Куча тряпок, неожиданно обернувшаяся человеком, говорила так, как и должно разговаривать простолюдину со знатным господином – уважительно, подобострастно, с опаской. В устах этой человекообразной кучи «ваша светлость» звучало без раздражающей насмешки. Возможно, поэтому Дипольд и не ударил сразу, машинально. А после уже смог с собой совладать.
– Ну, ладно, – пфальцграф снова уселся на солому – подле соседа, отделенного железными прутьями. По крайней мере, от этого несло зловонным тюремным духом не так сильно, как от тех, слева. И настроен он, похоже, миролюбиво. И рассказать, действительно, сможет что-нибудь полезное. Только вот не умолкающие глумливые голоса из темноты мешали спокойно поговорить.
Втянув сквозь зубы побольше воздуха, Дипольд повернулся к стене мрака. Заковыристое ругательство уже готово было сорваться с уст.
– Не нужно этого делать, ваша светлость, – неожиданно остановил разъяренного пфальцграфа незнакомец.
Тихая, но убедительная просьба прозвучала в его словах.

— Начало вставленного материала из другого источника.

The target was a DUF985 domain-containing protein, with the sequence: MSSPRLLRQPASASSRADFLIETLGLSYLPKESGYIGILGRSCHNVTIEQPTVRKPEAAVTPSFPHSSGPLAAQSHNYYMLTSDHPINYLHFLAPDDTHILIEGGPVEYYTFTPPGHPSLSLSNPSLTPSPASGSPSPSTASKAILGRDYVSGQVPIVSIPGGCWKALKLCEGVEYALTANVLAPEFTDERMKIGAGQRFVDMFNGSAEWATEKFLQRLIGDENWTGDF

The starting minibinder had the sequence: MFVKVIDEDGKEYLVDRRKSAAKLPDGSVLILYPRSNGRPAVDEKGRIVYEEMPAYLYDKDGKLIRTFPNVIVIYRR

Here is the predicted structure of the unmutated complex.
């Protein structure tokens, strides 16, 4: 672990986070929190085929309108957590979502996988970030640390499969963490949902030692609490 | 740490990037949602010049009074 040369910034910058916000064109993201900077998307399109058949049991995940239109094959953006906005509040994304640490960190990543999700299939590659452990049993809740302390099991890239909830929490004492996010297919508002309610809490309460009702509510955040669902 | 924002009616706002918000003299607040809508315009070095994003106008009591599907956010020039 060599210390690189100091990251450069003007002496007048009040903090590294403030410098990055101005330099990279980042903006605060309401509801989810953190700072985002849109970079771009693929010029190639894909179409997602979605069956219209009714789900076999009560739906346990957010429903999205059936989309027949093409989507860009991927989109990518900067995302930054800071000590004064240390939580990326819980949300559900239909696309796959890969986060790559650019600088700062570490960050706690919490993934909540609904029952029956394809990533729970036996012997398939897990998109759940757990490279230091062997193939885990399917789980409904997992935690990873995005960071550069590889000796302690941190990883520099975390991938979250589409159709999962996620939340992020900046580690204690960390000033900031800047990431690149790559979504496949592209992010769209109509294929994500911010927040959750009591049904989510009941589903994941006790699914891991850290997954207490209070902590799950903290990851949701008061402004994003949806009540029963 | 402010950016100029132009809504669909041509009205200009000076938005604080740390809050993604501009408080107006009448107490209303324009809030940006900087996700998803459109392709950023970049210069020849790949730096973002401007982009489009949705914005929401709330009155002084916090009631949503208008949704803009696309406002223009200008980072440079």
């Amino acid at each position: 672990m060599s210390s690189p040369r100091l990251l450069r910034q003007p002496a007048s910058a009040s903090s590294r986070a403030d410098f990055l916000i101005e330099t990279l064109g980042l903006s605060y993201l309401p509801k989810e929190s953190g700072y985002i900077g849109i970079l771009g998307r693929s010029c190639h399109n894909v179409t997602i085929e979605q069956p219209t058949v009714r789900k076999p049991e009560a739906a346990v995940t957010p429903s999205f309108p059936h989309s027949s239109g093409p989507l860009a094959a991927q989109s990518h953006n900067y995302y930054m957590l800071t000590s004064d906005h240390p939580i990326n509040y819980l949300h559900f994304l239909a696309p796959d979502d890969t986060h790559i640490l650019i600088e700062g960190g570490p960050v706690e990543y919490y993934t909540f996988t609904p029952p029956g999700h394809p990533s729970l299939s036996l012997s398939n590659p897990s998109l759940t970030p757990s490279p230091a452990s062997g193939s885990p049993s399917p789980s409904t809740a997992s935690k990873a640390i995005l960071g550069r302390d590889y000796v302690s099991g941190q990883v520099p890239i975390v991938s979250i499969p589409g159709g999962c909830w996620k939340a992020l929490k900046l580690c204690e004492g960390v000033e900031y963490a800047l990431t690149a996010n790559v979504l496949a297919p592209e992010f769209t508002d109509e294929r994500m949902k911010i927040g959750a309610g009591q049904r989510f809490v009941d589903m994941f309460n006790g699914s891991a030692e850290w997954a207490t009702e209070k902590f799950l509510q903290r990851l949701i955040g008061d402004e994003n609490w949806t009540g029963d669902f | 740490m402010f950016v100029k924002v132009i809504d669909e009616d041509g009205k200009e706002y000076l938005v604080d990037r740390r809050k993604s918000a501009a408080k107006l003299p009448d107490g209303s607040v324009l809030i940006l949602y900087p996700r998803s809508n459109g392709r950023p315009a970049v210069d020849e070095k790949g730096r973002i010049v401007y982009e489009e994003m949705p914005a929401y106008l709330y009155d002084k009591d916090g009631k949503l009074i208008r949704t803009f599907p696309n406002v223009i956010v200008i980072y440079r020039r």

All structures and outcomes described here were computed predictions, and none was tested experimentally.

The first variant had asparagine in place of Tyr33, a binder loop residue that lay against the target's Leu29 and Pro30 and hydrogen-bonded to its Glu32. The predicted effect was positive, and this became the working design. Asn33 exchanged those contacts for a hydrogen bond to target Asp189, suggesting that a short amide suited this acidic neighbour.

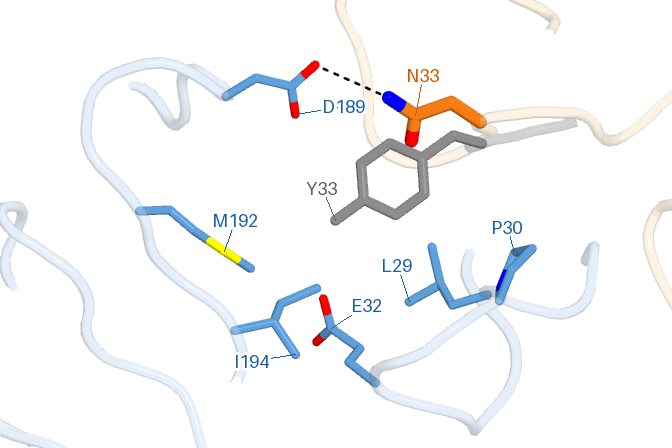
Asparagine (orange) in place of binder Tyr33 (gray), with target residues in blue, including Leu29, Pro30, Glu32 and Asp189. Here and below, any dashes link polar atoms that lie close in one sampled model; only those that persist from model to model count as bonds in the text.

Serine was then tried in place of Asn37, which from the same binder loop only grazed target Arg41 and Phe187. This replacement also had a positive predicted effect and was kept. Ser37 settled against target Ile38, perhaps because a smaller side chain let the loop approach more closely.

Просьба знающего человека, просьба, похожая на благоразумный совет.
– Если хотите, чтобы они, – рука соседа неопределенным жестом обвела темноту вокруг, – замолчали, просто не давайте им повода обсуждать себя. Не деритесь, не ломайте им рук, не огрызайтесь, не сотрясайте понапрасну решетку и воздух. Чем громче здесь кричишь, чем беспокойнее себя ведешь, чем яростнее мечешься по своей клетке, тем больше их потешаешь…
Голос у незнакомца был мягкий, увещевающий. Таким говорят с капризными детьми. Или с бесноватыми.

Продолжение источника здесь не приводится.